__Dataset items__
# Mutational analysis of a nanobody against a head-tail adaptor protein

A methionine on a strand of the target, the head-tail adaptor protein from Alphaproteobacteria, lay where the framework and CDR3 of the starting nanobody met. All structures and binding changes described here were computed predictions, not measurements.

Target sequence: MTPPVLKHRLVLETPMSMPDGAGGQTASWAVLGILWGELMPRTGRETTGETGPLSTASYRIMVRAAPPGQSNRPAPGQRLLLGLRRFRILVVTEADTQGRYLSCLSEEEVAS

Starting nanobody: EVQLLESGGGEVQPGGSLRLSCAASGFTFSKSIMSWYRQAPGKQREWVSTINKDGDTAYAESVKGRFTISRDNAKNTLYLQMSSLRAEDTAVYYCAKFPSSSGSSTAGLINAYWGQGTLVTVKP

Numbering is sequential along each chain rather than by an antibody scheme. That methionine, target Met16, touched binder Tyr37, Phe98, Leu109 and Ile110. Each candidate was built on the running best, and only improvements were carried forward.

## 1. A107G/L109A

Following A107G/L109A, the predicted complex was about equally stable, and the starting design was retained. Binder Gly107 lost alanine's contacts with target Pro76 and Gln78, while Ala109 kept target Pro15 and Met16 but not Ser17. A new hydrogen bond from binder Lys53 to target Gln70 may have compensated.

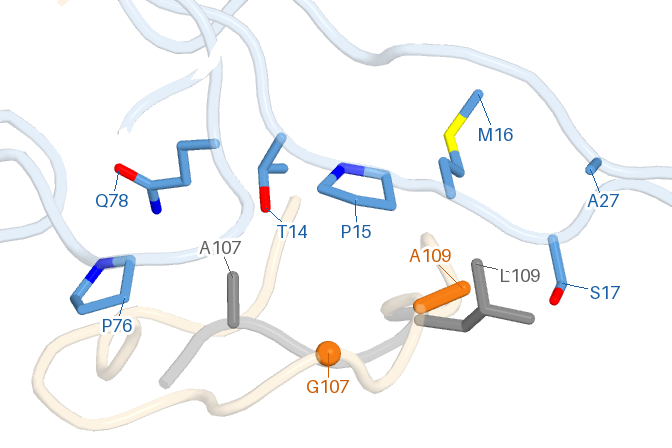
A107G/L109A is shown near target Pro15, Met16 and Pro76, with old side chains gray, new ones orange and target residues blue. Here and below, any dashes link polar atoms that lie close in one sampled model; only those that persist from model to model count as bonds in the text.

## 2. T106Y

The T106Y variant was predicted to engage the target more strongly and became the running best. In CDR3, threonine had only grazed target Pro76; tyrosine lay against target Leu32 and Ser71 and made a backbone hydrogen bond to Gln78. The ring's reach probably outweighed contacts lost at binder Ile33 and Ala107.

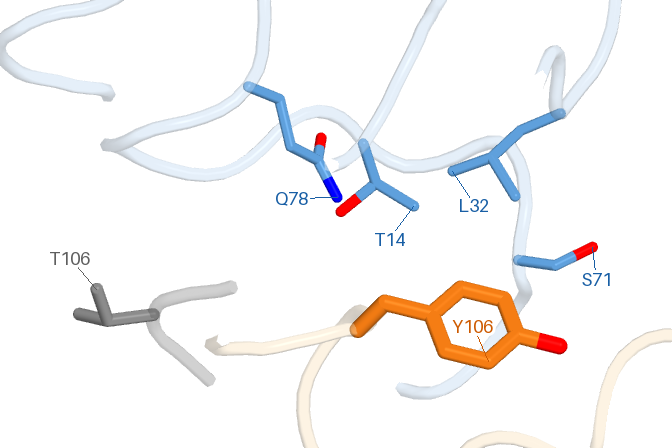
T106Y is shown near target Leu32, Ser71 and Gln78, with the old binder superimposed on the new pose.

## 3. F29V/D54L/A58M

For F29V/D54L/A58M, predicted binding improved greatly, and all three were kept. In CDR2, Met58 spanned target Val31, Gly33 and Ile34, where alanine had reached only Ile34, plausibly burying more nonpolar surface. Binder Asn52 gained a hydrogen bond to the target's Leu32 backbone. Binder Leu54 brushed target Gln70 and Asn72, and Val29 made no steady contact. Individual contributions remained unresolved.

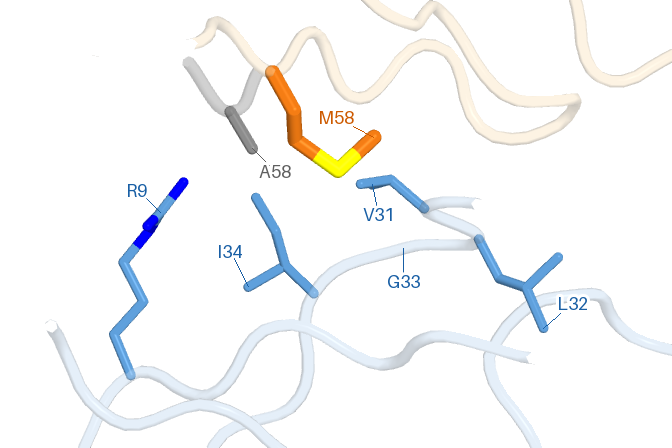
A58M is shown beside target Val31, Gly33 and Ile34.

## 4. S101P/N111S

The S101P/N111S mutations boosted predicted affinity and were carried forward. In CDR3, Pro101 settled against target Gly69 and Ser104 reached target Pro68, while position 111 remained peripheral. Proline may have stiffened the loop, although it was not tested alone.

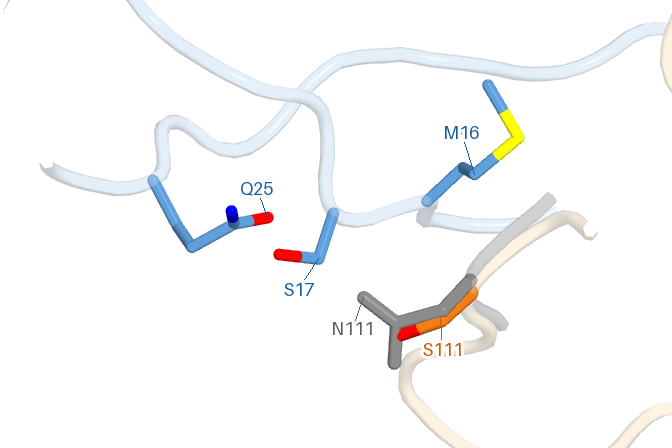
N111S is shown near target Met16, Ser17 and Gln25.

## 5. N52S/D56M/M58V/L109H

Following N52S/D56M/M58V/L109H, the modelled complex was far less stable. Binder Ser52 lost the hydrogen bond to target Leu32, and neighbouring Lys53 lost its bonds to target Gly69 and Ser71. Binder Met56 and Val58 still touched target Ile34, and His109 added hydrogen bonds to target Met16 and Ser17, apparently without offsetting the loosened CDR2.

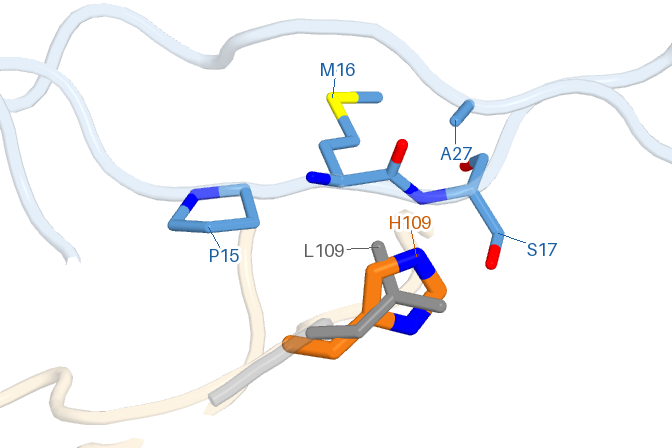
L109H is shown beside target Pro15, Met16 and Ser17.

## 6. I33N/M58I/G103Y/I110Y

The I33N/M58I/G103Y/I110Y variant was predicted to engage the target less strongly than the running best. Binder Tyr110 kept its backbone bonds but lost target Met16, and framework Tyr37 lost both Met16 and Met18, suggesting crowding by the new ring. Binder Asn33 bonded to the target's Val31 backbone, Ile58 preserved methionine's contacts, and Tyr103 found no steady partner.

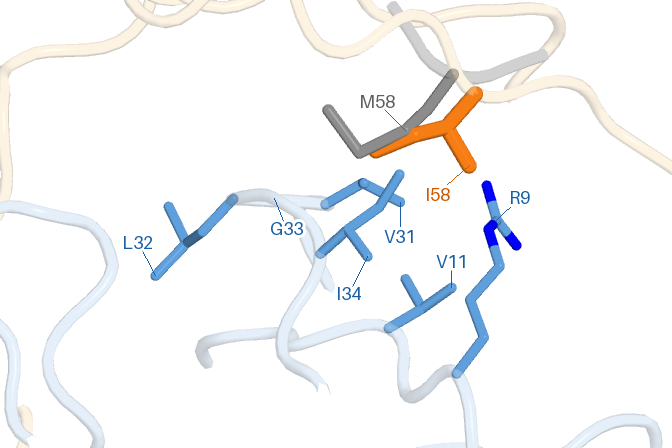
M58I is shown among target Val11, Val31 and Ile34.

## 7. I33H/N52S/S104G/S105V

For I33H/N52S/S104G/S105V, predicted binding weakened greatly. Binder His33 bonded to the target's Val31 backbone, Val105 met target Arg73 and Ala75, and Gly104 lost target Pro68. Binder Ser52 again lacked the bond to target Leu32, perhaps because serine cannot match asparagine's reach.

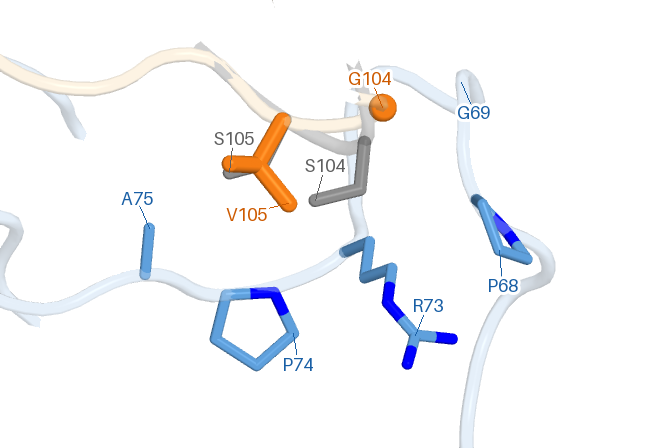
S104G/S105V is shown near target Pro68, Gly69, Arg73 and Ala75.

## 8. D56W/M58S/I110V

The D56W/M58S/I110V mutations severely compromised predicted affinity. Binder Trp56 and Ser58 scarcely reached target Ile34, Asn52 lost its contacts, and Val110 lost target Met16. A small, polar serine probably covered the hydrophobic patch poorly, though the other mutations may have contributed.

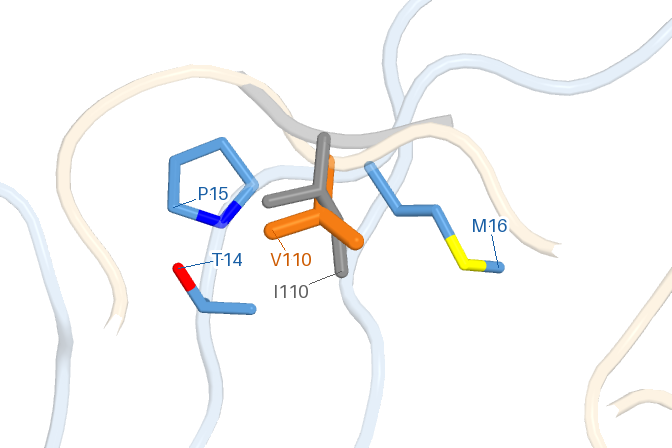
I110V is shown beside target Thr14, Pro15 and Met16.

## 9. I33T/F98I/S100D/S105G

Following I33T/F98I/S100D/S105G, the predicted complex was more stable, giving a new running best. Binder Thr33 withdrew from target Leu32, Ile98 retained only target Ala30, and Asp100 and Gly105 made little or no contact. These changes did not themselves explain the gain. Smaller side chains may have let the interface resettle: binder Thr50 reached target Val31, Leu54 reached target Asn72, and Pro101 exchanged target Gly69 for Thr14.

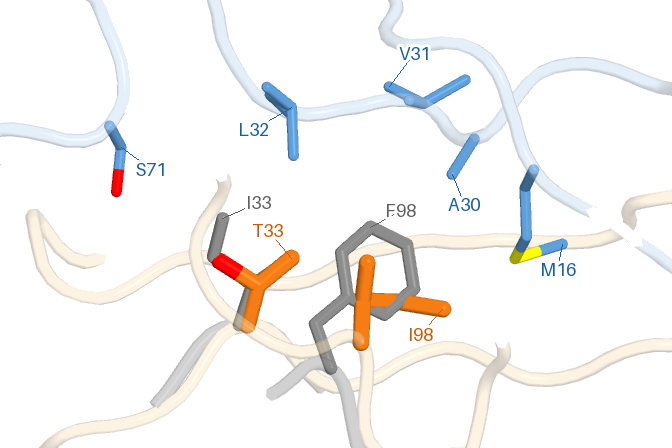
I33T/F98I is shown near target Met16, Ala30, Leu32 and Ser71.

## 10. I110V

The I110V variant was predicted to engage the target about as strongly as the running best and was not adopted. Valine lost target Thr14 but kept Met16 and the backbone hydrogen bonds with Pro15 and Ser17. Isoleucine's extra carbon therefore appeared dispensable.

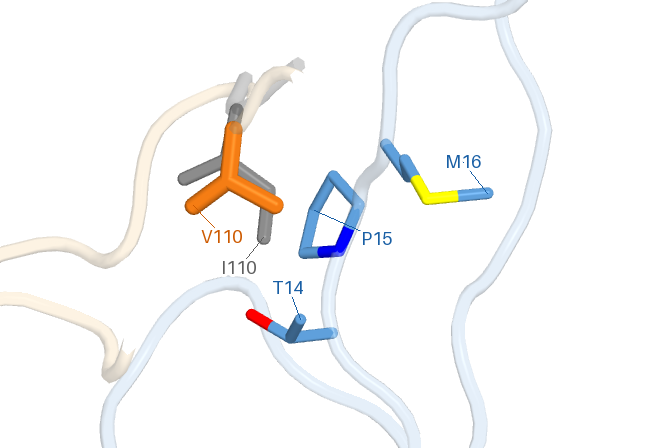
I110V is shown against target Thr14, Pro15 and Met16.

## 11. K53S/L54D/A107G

__TASK PROMPT__
Copy exactly the lines of the entries above from the one containing "## 8. D56W/M58S/I110V" through the one containing "I110V is shown against". Both end lines count; pictures do not.

__REPLY__
## 8. D56W/M58S/I110V

The D56W/M58S/I110V mutations severely compromised predicted affinity. Binder Trp56 and Ser58 scarcely reached target Ile34, Asn52 lost its contacts, and Val110 lost target Met16. A small, polar serine probably covered the hydrophobic patch poorly, though the other mutations may have contributed.

I110V is shown beside target Thr14, Pro15 and Met16.

## 9. I33T/F98I/S100D/S105G

Following I33T/F98I/S100D/S105G, the predicted complex was more stable, giving a new running best. Binder Thr33 withdrew from target Leu32, Ile98 retained only target Ala30, and Asp100 and Gly105 made little or no contact. These changes did not themselves explain the gain. Smaller side chains may have let the interface resettle: binder Thr50 reached target Val31, Leu54 reached target Asn72, and Pro101 exchanged target Gly69 for Thr14.

I33T/F98I is shown near target Met16, Ala30, Leu32 and Ser71.

## 10. I110V

The I110V variant was predicted to engage the target about as strongly as the running best and was not adopted. Valine lost target Thr14 but kept Met16 and the backbone hydrogen bonds with Pro15 and Ser17. Isoleucine's extra carbon therefore appeared dispensable.

I110V is shown against target Thr14, Pro15 and Met16.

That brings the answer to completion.